[WORK TO BE COMPLETED]
Below are several records. Retype exactly those lines running from the one with "Phenylalanine in place of Leu56, overlaid" through the one with "## 3. Positions 56 and 57", end lines included, and no others.
────────────────────
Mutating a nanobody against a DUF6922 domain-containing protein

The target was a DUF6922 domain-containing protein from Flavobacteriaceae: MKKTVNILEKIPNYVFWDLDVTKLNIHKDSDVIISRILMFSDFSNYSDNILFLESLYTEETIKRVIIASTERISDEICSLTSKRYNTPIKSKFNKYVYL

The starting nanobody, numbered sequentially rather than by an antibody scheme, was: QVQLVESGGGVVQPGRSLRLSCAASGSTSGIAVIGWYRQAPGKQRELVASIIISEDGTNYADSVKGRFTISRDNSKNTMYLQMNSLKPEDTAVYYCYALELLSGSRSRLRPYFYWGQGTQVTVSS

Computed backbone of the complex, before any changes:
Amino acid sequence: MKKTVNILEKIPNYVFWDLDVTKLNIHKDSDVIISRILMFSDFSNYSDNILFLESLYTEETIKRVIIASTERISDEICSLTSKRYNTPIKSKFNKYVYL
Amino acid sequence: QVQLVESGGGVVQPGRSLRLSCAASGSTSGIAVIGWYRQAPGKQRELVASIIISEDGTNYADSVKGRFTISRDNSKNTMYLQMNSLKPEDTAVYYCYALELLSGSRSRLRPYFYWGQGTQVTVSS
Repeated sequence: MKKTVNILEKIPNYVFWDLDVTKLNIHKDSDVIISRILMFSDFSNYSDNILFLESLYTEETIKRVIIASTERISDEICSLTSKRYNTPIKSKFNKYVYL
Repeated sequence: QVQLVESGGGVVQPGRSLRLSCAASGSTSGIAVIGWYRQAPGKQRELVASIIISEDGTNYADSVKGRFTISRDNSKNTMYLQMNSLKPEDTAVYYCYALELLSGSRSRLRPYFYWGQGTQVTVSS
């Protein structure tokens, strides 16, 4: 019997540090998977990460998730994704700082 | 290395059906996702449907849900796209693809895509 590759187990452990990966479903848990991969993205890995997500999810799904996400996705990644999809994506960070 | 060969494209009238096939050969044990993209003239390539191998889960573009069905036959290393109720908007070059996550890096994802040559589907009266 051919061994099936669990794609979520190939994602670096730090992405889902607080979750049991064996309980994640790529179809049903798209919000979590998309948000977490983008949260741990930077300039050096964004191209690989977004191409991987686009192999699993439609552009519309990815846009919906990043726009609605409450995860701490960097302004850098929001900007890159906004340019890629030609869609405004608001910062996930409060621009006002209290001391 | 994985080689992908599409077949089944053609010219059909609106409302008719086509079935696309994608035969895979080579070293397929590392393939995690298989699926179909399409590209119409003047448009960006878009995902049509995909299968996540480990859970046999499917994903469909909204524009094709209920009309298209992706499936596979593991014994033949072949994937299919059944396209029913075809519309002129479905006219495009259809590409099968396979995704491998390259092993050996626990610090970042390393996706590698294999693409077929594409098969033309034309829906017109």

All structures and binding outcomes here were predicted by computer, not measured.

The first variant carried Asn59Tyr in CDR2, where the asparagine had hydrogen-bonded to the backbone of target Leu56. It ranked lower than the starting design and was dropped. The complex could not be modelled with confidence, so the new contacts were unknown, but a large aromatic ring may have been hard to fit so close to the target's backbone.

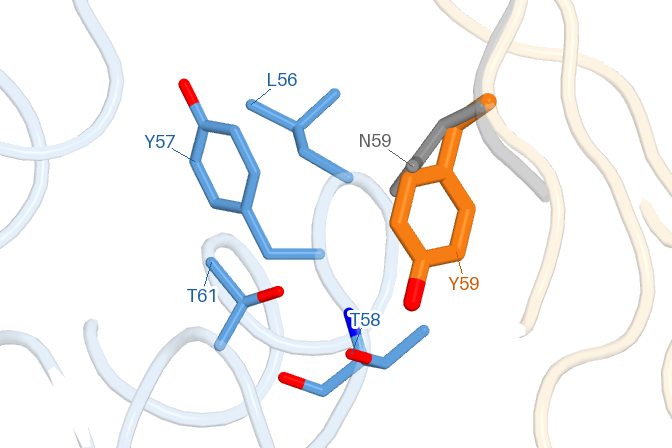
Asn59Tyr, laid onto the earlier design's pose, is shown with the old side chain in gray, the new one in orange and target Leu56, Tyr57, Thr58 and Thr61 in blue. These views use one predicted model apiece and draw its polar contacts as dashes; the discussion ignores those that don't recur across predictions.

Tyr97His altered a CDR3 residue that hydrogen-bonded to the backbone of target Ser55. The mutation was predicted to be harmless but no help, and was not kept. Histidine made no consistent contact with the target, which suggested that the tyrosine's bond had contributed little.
────────────────────
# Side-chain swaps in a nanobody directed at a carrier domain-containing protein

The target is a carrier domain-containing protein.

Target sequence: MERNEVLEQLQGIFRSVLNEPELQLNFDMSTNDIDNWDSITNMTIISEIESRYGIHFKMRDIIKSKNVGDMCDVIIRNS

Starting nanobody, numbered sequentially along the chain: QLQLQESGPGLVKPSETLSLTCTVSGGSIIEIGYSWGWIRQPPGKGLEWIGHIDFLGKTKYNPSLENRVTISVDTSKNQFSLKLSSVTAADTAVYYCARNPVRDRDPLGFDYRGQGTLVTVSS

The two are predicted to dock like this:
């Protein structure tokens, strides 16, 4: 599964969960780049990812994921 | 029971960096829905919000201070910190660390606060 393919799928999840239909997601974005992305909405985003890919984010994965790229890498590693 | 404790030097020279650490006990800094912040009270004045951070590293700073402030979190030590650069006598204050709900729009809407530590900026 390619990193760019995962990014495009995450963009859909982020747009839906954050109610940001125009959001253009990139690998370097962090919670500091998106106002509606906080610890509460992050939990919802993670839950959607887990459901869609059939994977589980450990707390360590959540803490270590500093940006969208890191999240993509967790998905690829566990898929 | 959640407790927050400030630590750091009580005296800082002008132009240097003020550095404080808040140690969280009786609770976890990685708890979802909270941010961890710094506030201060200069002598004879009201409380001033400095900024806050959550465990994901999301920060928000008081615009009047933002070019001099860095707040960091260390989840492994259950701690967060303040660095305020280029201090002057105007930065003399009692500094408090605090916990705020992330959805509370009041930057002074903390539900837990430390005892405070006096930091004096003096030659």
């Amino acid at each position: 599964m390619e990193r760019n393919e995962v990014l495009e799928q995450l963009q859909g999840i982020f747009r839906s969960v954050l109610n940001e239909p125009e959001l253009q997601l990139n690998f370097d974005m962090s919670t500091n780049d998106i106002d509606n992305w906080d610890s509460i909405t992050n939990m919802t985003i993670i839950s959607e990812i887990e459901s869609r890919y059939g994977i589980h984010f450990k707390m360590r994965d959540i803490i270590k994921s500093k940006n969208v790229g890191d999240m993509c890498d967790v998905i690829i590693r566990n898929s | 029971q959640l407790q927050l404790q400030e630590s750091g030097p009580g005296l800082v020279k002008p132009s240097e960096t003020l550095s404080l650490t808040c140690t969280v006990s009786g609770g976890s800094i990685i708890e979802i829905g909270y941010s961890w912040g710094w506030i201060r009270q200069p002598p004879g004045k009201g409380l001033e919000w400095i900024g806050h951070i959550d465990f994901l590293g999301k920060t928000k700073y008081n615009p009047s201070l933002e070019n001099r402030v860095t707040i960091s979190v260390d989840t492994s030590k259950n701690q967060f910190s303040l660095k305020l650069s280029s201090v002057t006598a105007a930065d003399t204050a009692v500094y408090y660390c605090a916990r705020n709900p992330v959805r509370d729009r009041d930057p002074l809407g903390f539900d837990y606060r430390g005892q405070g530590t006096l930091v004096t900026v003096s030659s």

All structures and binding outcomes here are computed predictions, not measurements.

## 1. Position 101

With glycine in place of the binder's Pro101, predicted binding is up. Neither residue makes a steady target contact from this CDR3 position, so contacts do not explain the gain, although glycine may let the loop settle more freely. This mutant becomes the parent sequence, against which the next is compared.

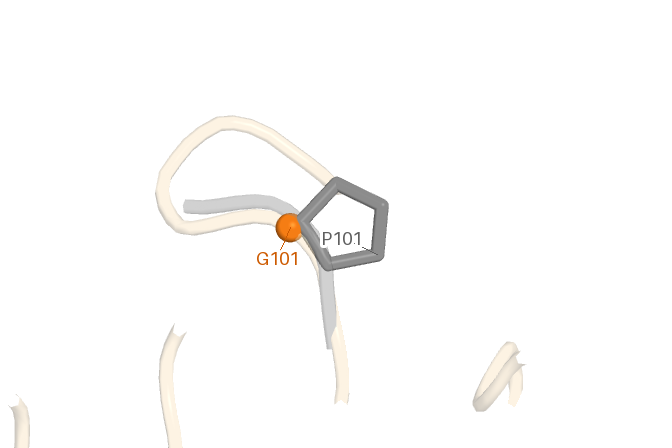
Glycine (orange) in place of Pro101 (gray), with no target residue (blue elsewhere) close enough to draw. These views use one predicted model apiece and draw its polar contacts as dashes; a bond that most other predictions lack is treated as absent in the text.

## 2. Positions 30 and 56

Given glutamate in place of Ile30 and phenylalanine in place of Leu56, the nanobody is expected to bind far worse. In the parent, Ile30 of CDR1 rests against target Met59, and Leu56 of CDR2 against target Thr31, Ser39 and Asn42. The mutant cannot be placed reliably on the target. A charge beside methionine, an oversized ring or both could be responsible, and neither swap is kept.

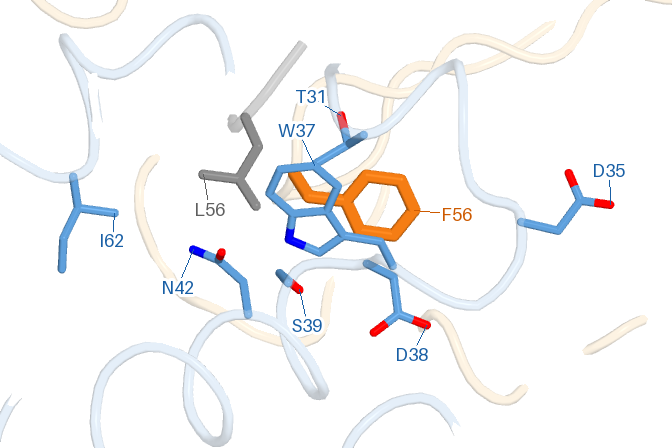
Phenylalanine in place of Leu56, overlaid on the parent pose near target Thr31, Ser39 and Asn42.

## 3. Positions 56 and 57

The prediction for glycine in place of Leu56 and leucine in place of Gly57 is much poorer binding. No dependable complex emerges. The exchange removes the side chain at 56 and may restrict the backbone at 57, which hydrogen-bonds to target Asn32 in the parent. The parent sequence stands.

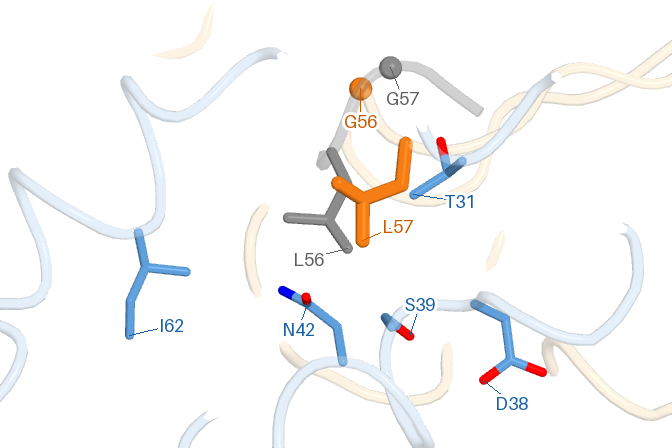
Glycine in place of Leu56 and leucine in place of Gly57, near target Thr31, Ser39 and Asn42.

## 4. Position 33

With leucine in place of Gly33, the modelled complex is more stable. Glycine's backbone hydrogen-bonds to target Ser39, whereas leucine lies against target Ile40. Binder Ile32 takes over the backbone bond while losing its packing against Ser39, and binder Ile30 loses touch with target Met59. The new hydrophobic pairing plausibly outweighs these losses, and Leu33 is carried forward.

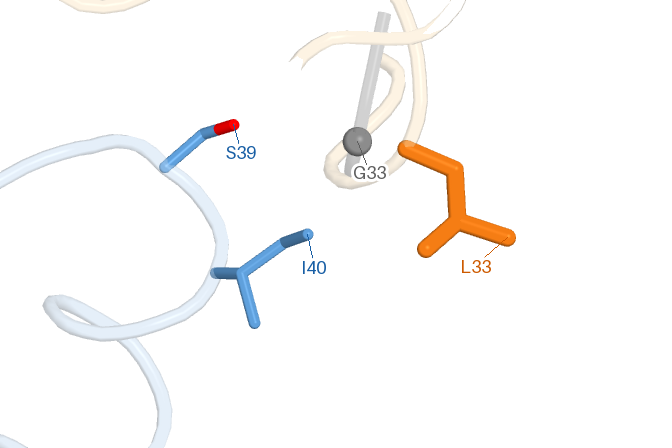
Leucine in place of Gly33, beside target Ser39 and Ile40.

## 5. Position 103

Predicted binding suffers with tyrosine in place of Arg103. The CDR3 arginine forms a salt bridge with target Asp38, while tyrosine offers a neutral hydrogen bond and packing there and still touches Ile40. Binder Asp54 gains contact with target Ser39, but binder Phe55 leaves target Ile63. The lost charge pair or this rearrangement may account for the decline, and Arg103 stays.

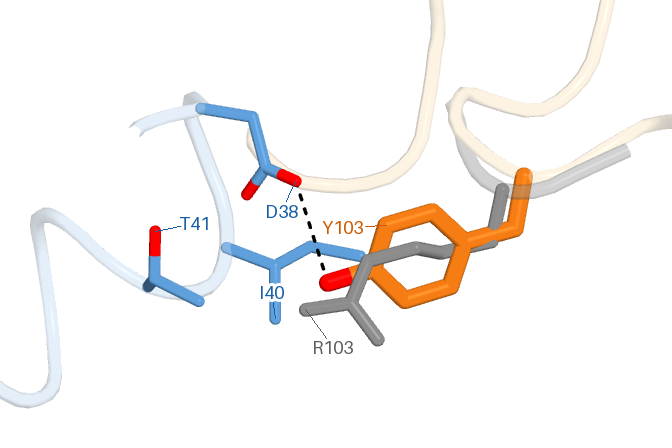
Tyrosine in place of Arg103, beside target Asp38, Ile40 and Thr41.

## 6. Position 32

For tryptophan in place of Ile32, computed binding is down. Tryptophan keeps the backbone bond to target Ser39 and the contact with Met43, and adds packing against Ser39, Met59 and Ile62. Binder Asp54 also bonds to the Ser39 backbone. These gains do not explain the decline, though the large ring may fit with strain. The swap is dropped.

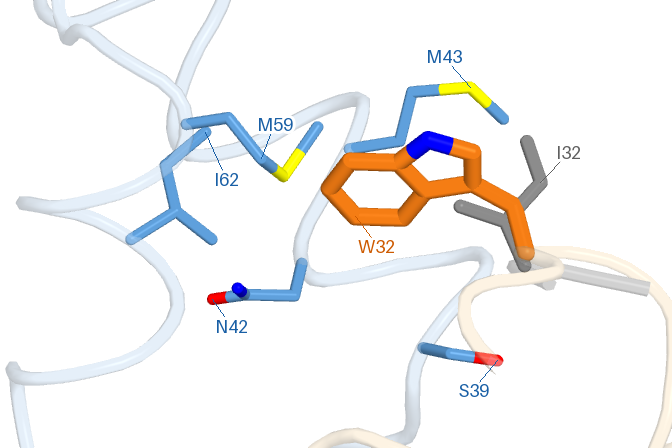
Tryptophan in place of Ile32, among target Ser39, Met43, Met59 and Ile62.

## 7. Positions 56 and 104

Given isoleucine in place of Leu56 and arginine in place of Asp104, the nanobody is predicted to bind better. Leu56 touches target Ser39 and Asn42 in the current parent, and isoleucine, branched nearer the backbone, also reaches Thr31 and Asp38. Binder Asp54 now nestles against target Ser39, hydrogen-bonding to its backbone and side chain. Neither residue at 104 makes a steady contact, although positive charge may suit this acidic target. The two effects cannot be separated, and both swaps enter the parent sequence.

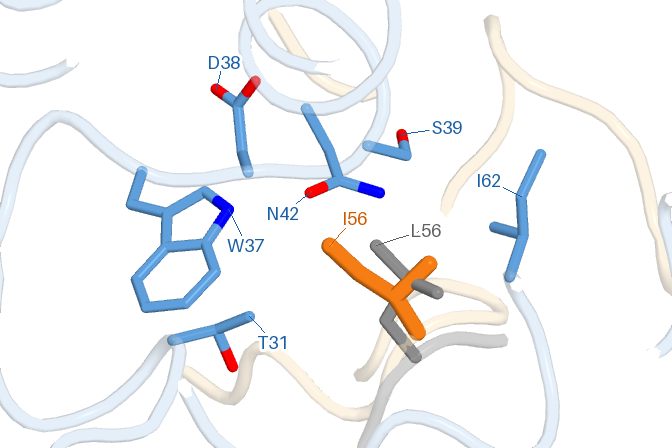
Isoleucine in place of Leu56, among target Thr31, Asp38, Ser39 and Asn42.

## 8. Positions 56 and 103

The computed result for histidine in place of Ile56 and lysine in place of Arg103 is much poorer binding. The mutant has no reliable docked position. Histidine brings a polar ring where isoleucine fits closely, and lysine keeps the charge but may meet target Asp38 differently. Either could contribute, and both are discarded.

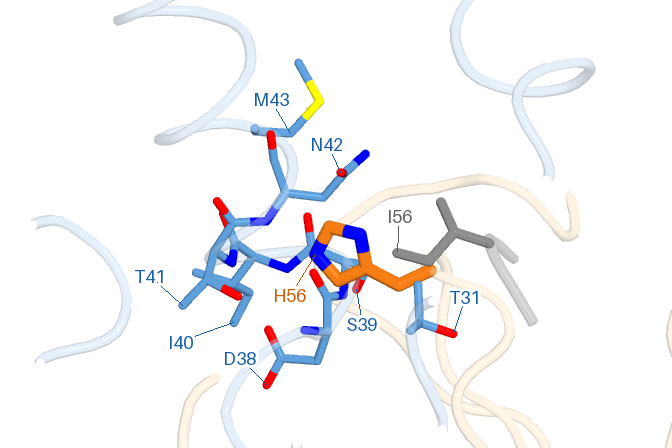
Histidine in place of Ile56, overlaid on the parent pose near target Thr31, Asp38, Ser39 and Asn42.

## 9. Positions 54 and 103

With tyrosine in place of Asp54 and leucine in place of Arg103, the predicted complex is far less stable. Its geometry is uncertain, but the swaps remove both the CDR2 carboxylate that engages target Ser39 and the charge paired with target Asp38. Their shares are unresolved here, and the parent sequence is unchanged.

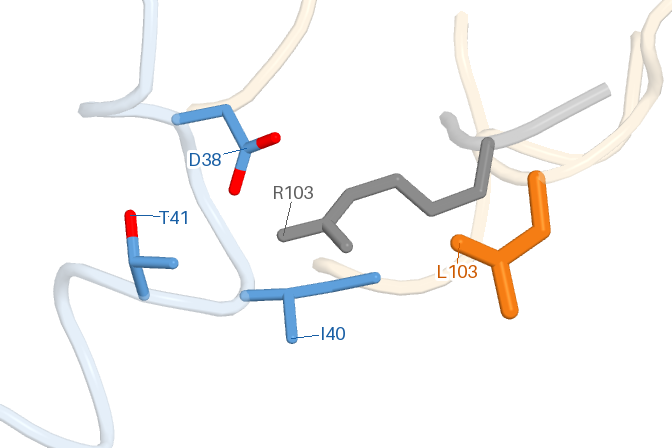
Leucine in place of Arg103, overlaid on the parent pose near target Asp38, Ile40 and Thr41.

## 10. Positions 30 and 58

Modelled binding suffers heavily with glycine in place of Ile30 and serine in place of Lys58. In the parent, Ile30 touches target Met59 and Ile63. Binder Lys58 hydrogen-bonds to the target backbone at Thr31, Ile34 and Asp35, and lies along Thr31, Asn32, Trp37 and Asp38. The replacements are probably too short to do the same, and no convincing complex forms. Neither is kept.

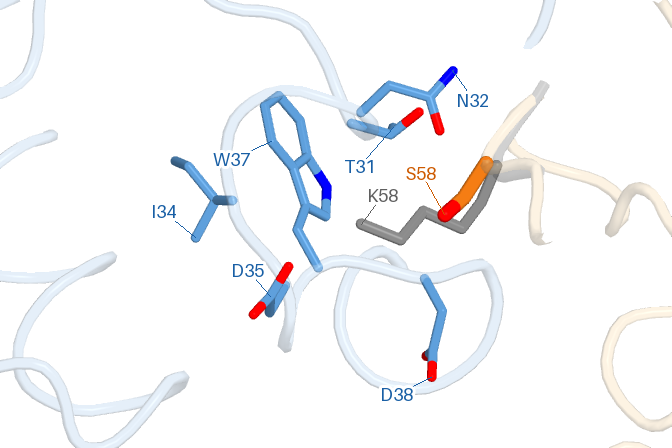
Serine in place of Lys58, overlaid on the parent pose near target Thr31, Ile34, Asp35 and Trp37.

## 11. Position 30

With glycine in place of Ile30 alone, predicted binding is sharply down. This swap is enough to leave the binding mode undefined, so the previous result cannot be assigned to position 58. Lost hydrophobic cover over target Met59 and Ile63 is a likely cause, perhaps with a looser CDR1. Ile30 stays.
────────────────────
[SOLUTION FOR THIS EXERCISE]
Phenylalanine in place of Leu56, overlaid on the parent pose near target Thr31, Ser39 and Asn42.

## 3. Positions 56 and 57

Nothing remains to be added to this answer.